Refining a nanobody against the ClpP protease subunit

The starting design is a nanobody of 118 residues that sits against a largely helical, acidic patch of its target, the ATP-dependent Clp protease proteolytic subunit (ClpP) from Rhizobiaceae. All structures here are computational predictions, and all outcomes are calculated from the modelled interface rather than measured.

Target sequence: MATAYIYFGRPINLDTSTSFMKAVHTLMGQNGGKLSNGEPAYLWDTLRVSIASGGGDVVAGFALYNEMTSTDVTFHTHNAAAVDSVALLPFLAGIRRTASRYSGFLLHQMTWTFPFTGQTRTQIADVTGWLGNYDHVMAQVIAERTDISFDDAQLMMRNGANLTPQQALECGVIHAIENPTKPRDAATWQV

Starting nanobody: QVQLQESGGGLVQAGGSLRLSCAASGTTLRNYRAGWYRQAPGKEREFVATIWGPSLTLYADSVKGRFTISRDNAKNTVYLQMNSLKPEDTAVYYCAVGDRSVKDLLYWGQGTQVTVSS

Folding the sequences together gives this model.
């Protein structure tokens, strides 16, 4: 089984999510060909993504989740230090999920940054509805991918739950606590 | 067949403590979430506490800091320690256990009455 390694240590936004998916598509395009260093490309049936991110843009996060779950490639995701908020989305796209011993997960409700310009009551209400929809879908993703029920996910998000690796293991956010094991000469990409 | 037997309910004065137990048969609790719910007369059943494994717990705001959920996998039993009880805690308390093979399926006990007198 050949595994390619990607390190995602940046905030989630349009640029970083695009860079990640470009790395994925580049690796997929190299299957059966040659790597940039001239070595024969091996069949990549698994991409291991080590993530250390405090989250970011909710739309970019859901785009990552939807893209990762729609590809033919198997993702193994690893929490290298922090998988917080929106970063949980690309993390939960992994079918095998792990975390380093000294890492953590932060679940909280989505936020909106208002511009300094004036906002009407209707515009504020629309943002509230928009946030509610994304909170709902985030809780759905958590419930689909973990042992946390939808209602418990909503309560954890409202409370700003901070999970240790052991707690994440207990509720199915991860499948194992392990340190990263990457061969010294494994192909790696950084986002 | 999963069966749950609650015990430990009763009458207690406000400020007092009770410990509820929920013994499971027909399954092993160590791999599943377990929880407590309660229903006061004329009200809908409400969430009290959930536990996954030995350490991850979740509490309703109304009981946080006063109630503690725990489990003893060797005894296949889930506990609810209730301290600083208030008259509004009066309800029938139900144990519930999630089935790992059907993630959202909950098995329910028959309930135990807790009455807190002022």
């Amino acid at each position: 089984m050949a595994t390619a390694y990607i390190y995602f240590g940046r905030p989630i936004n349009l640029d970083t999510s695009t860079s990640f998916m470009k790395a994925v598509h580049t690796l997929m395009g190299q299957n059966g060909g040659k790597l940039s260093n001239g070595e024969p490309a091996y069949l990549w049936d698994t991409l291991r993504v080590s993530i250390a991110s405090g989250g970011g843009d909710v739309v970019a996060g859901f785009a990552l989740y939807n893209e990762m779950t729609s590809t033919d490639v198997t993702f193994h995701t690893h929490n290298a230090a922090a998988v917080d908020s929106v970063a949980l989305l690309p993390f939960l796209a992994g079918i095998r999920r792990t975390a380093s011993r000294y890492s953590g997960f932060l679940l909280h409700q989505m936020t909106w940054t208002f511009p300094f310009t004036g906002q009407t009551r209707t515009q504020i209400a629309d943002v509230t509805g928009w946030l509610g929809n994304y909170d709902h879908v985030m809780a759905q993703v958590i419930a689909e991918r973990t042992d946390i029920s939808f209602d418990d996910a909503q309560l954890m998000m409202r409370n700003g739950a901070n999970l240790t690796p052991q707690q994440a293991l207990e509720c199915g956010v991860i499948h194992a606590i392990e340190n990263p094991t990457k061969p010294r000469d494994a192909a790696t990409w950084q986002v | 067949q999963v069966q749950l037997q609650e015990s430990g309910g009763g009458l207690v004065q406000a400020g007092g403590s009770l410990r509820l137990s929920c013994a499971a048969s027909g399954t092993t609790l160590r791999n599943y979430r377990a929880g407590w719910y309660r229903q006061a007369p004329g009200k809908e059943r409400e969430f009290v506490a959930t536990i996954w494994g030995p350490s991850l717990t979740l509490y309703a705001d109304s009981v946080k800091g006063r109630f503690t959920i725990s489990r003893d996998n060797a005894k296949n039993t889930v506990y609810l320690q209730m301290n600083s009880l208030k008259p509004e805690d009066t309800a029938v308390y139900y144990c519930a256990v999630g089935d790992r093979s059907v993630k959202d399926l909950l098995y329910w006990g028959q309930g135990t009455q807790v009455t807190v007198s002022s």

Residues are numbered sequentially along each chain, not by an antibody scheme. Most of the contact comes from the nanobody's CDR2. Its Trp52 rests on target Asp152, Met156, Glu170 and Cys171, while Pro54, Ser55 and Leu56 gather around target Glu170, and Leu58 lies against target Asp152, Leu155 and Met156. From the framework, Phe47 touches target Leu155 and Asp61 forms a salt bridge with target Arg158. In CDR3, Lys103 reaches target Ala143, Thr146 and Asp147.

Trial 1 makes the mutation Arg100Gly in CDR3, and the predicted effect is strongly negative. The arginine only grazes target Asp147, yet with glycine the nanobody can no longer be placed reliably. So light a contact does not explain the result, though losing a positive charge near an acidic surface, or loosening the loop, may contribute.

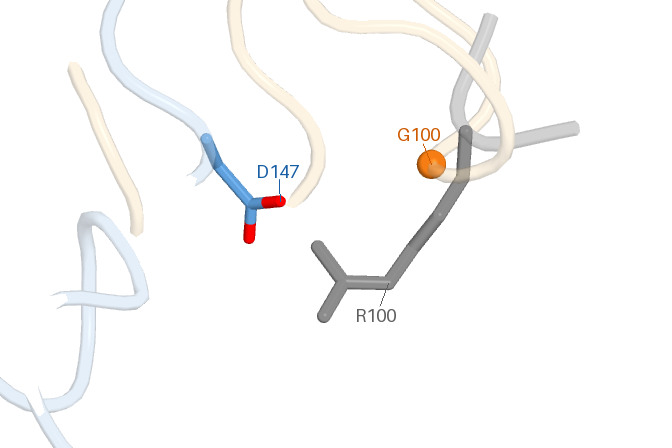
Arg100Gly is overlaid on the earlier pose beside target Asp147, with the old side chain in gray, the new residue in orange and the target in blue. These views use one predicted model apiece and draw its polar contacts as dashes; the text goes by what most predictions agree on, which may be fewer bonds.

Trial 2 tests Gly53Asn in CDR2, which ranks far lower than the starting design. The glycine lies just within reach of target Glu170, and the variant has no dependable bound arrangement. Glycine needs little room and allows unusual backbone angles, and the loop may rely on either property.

────────────────────────────────────────

## Try it
Give back all of the data exactly, but not the pictures.

## Answer section
Refining a nanobody against the ClpP protease subunit

The starting design is a nanobody of 118 residues that sits against a largely helical, acidic patch of its target, the ATP-dependent Clp protease proteolytic subunit (ClpP) from Rhizobiaceae. All structures here are computational predictions, and all outcomes are calculated from the modelled interface rather than measured.

Target sequence: MATAYIYFGRPINLDTSTSFMKAVHTLMGQNGGKLSNGEPAYLWDTLRVSIASGGGDVVAGFALYNEMTSTDVTFHTHNAAAVDSVALLPFLAGIRRTASRYSGFLLHQMTWTFPFTGQTRTQIADVTGWLGNYDHVMAQVIAERTDISFDDAQLMMRNGANLTPQQALECGVIHAIENPTKPRDAATWQV

Starting nanobody: QVQLQESGGGLVQAGGSLRLSCAASGTTLRNYRAGWYRQAPGKEREFVATIWGPSLTLYADSVKGRFTISRDNAKNTVYLQMNSLKPEDTAVYYCAVGDRSVKDLLYWGQGTQVTVSS

Folding the sequences together gives this model.
């Protein structure tokens, strides 16, 4: 089984999510060909993504989740230090999920940054509805991918739950606590 | 067949403590979430506490800091320690256990009455 390694240590936004998916598509395009260093490309049936991110843009996060779950490639995701908020989305796209011993997960409700310009009551209400929809879908993703029920996910998000690796293991956010094991000469990409 | 037997309910004065137990048969609790719910007369059943494994717990705001959920996998039993009880805690308390093979399926006990007198 050949595994390619990607390190995602940046905030989630349009640029970083695009860079990640470009790395994925580049690796997929190299299957059966040659790597940039001239070595024969091996069949990549698994991409291991080590993530250390405090989250970011909710739309970019859901785009990552939807893209990762729609590809033919198997993702193994690893929490290298922090998988917080929106970063949980690309993390939960992994079918095998792990975390380093000294890492953590932060679940909280989505936020909106208002511009300094004036906002009407209707515009504020629309943002509230928009946030509610994304909170709902985030809780759905958590419930689909973990042992946390939808209602418990909503309560954890409202409370700003901070999970240790052991707690994440207990509720199915991860499948194992392990340190990263990457061969010294494994192909790696950084986002 | 999963069966749950609650015990430990009763009458207690406000400020007092009770410990509820929920013994499971027909399954092993160590791999599943377990929880407590309660229903006061004329009200809908409400969430009290959930536990996954030995350490991850979740509490309703109304009981946080006063109630503690725990489990003893060797005894296949889930506990609810209730301290600083208030008259509004009066309800029938139900144990519930999630089935790992059907993630959202909950098995329910028959309930135990807790009455807190002022």
């Amino acid at each position: 089984m050949a595994t390619a390694y990607i390190y995602f240590g940046r905030p989630i936004n349009l640029d970083t999510s695009t860079s990640f998916m470009k790395a994925v598509h580049t690796l997929m395009g190299q299957n059966g060909g040659k790597l940039s260093n001239g070595e024969p490309a091996y069949l990549w049936d698994t991409l291991r993504v080590s993530i250390a991110s405090g989250g970011g843009d909710v739309v970019a996060g859901f785009a990552l989740y939807n893209e990762m779950t729609s590809t033919d490639v198997t993702f193994h995701t690893h929490n290298a230090a922090a998988v917080d908020s929106v970063a949980l989305l690309p993390f939960l796209a992994g079918i095998r999920r792990t975390a380093s011993r000294y890492s953590g997960f932060l679940l909280h409700q989505m936020t909106w940054t208002f511009p300094f310009t004036g906002q009407t009551r209707t515009q504020i209400a629309d943002v509230t509805g928009w946030l509610g929809n994304y909170d709902h879908v985030m809780a759905q993703v958590i419930a689909e991918r973990t042992d946390i029920s939808f209602d418990d996910a909503q309560l954890m998000m409202r409370n700003g739950a901070n999970l240790t690796p052991q707690q994440a293991l207990e509720c199915g956010v991860i499948h194992a606590i392990e340190n990263p094991t990457k061969p010294r000469d494994a192909a790696t990409w950084q986002v | 067949q999963v069966q749950l037997q609650e015990s430990g309910g009763g009458l207690v004065q406000a400020g007092g403590s009770l410990r509820l137990s929920c013994a499971a048969s027909g399954t092993t609790l160590r791999n599943y979430r377990a929880g407590w719910y309660r229903q006061a007369p004329g009200k809908e059943r409400e969430f009290v506490a959930t536990i996954w494994g030995p350490s991850l717990t979740l509490y309703a705001d109304s009981v946080k800091g006063r109630f503690t959920i725990s489990r003893d996998n060797a005894k296949n039993t889930v506990y609810l320690q209730m301290n600083s009880l208030k008259p509004e805690d009066t309800a029938v308390y139900y144990c519930a256990v999630g089935d790992r093979s059907v993630k959202d399926l909950l098995y329910w006990g028959q309930g135990t009455q807790v009455t807190v007198s002022s």

Residues are numbered sequentially along each chain, not by an antibody scheme. Most of the contact comes from the nanobody's CDR2. Its Trp52 rests on target Asp152, Met156, Glu170 and Cys171, while Pro54, Ser55 and Leu56 gather around target Glu170, and Leu58 lies against target Asp152, Leu155 and Met156. From the framework, Phe47 touches target Leu155 and Asp61 forms a salt bridge with target Arg158. In CDR3, Lys103 reaches target Ala143, Thr146 and Asp147.

Trial 1 makes the mutation Arg100Gly in CDR3, and the predicted effect is strongly negative. The arginine only grazes target Asp147, yet with glycine the nanobody can no longer be placed reliably. So light a contact does not explain the result, though losing a positive charge near an acidic surface, or loosening the loop, may contribute.

Arg100Gly is overlaid on the earlier pose beside target Asp147, with the old side chain in gray, the new residue in orange and the target in blue. These views use one predicted model apiece and draw its polar contacts as dashes; the text goes by what most predictions agree on, which may be fewer bonds.

Trial 2 tests Gly53Asn in CDR2, which ranks far lower than the starting design. The glycine lies just within reach of target Glu170, and the variant has no dependable bound arrangement. Glycine needs little room and allows unusual backbone angles, and the loop may rely on either property.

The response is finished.